When it comes to pixel hunting, the games isn’t terrible. Most of the important objects or clues are noticeable, at least with a little bit of walking around, but some of the game’s areas are so large that there are a lot of places to look, and there is no guarantee that the object you need for the next puzzles is in the immediate area of the puzzle at hand. This can be somewhat annoying, especially when you are not exactly sure what type of object you need for the next puzzle. When a puzzle is limited to a single room, it is usually fairly easy to find the objects you need, but when spread across a large map such as the Tower of London map, it can be somewhat difficult.

Combing items together is mostly intuitive. Usually the player will have a pretty good idea of what Mr. Holmes is supposed to be building, and failing that, Sherlock is carrying so few items at a time, that trying every possible combination is a viable option.

The puzzles, however, are where this game really fails. Some of them are ridiculously difficult. Most players will need a walkthrough. With many of the more complex puzzles, the player won’t even be sure what, exactly, they are supposed to be doing.
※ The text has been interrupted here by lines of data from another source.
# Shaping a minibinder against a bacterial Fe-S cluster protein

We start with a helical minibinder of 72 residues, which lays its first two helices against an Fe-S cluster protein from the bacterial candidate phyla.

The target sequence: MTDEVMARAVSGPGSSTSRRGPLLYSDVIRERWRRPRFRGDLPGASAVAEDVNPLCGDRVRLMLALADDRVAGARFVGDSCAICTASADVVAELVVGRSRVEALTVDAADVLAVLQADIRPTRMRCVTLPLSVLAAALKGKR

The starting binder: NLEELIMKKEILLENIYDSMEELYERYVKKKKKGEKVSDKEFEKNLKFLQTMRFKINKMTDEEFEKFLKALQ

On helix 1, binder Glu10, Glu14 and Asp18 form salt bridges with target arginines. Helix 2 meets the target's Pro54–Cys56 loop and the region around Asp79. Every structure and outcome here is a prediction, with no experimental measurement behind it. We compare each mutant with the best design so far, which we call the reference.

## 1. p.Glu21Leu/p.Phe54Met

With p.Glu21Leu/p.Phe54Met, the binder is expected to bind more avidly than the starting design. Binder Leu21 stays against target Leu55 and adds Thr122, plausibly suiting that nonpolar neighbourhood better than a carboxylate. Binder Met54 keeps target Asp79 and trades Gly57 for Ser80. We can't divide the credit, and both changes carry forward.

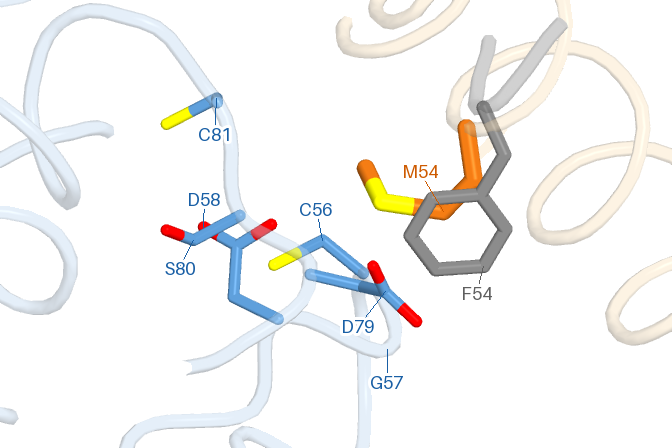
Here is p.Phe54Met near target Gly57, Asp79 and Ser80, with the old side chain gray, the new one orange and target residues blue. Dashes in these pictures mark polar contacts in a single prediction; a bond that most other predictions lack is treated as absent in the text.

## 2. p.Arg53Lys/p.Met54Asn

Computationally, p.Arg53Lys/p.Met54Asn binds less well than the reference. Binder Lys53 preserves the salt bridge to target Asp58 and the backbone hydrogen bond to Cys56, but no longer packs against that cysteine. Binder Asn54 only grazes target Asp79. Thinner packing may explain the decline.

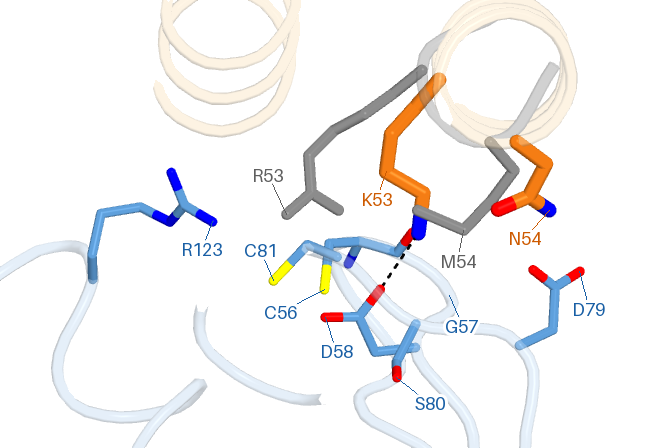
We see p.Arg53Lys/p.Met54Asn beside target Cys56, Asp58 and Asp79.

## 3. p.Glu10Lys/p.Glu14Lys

There is a puzzle that involves building a birdcage, and if the player actually knew they were supposed to be building a birdcage it wouldn’t be bad at all. Another involves moving coins around on a table, and it is just too complex to keep interest. This is just a sampling of the puzzles, some of the worst, none-the-less, but the player will notice that the further they get into the game, the less motivation that they will have to even try to figure out a puzzle, or even bother to go pixel hunting. The game is exhausting, in this regard.

Frogwares’ own website classifies this game as “Hard” whereas Sherlock Holmes: The Awakened was classified as “Medium”, and their other adventure games are classified as either “Easy” or “Medium”. Frogwares obviously knew this was their most difficult game, and for that reason it is the least fun. If you have enjoyed any of Frogwares’ other adventure games this one will be the most frustrating.

The story, on the other hand, is alright. It is an interesting tale of a battle of wits. It is dramatic and comical, and a good blend for the two characters. This does redeem the game somewhat, and will certainly add some appeal to any fans of Sherlock Holmes, and my even make it worth it to play through the game (although with an internet walkthrough).

Overall, though frustrating, the game isn’t horrible, it just isn’t that good. If the puzzles made a little more sense, and the pixel hunting wasn’t so tedious it could have been a really great Adventure Game. That simply isn’t the case, and even hard core adventure gamers might want to pass this one up.